▶ [Record extracts]:
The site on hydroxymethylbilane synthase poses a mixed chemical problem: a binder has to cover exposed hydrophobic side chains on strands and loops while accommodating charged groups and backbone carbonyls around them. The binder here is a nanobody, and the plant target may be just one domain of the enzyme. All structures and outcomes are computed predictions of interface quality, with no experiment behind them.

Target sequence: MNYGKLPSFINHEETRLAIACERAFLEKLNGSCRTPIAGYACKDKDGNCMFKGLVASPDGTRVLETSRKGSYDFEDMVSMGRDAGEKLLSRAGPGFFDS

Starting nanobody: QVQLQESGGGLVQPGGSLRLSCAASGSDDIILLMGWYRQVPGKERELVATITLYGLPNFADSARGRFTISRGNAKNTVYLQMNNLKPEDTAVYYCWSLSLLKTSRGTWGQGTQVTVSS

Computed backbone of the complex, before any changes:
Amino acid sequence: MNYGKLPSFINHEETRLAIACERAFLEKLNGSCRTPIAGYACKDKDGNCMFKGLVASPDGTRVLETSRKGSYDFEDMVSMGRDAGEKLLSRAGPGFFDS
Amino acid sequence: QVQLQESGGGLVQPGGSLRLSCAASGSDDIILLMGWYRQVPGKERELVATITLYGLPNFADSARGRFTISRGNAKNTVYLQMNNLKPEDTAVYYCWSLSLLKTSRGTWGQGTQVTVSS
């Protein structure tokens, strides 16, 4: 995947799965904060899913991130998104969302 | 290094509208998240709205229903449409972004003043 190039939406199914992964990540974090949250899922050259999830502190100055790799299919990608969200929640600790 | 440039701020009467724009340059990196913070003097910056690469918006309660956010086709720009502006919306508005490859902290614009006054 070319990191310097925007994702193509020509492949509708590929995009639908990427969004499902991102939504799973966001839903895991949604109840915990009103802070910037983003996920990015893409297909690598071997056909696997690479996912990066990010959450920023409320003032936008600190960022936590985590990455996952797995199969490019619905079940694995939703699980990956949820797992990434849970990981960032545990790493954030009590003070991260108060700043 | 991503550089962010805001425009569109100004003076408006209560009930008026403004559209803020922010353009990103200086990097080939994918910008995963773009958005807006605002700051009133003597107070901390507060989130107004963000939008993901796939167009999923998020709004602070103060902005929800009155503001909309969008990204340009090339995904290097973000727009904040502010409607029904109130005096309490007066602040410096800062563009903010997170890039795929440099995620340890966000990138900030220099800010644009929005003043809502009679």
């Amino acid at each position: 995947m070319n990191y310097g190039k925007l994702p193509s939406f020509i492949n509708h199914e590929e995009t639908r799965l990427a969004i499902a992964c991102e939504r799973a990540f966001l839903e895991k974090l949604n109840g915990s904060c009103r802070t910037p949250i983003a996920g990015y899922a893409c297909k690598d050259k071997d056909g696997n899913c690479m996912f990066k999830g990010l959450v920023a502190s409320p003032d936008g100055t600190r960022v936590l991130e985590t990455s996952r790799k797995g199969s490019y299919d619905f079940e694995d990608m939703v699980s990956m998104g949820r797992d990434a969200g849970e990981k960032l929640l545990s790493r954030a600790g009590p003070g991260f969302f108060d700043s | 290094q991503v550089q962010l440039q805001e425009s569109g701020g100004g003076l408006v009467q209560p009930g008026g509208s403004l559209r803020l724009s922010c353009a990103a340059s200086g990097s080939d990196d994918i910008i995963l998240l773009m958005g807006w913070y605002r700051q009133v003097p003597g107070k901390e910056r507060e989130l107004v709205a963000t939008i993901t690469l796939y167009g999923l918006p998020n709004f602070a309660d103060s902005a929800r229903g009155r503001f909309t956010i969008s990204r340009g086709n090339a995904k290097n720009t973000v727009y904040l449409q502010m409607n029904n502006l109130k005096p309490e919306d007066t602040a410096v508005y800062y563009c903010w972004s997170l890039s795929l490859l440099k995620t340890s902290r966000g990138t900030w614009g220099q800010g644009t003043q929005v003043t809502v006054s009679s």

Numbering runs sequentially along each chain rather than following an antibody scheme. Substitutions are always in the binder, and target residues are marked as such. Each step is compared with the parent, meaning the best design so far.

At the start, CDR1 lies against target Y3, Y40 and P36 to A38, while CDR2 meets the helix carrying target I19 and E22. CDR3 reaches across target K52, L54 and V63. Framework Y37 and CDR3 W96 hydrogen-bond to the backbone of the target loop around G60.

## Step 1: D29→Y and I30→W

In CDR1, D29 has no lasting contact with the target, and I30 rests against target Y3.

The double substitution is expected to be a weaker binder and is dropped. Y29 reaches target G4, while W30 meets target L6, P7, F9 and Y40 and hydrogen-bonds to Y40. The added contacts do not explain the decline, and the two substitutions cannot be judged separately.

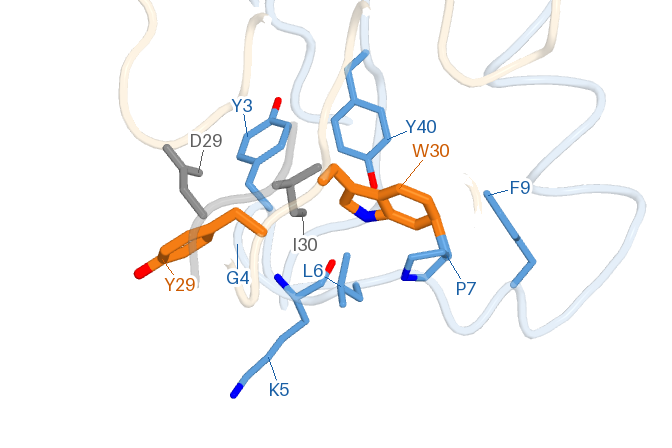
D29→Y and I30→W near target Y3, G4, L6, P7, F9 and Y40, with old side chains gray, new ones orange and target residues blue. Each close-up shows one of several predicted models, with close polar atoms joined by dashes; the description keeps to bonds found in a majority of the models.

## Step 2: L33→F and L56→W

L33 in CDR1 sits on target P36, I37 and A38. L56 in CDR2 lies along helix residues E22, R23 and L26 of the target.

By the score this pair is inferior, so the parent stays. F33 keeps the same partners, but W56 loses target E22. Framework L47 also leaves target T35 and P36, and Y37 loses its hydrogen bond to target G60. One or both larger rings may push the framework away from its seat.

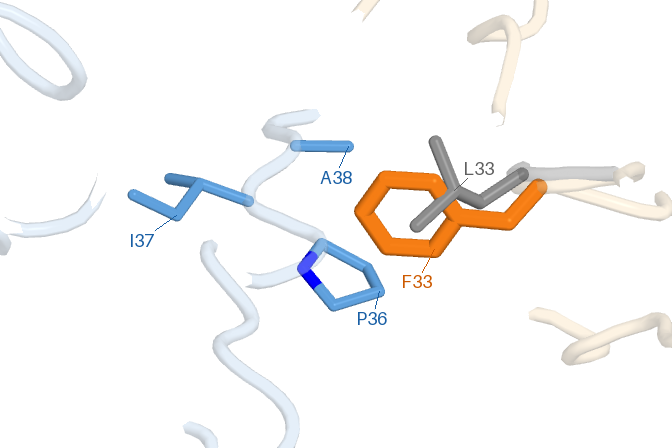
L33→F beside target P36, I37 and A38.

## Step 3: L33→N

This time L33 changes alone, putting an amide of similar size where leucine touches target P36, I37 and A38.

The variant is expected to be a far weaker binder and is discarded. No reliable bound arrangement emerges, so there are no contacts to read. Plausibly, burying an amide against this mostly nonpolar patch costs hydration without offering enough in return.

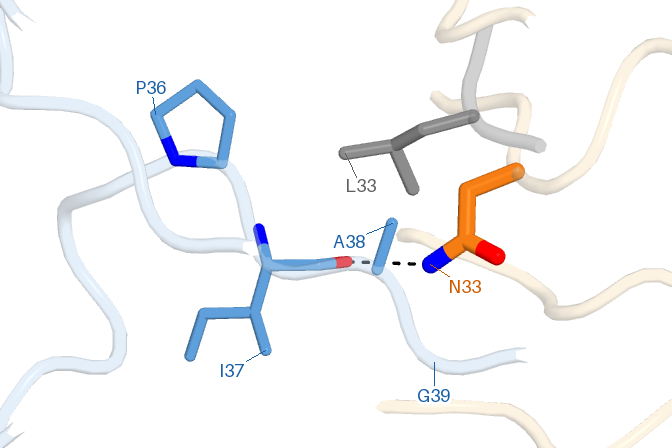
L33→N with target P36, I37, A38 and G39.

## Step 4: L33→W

▶ [Task to complete]: Output an exact copy of the lines from the one with "L33→F beside target P36, I37 and A38." through the closing line of the records, inclusive, without any images.

▶ [Expected output]:
L33→F beside target P36, I37 and A38.

## Step 3: L33→N

This time L33 changes alone, putting an amide of similar size where leucine touches target P36, I37 and A38.

The variant is expected to be a far weaker binder and is discarded. No reliable bound arrangement emerges, so there are no contacts to read. Plausibly, burying an amide against this mostly nonpolar patch costs hydration without offering enough in return.

L33→N with target P36, I37, A38 and G39.

## Step 4: L33→W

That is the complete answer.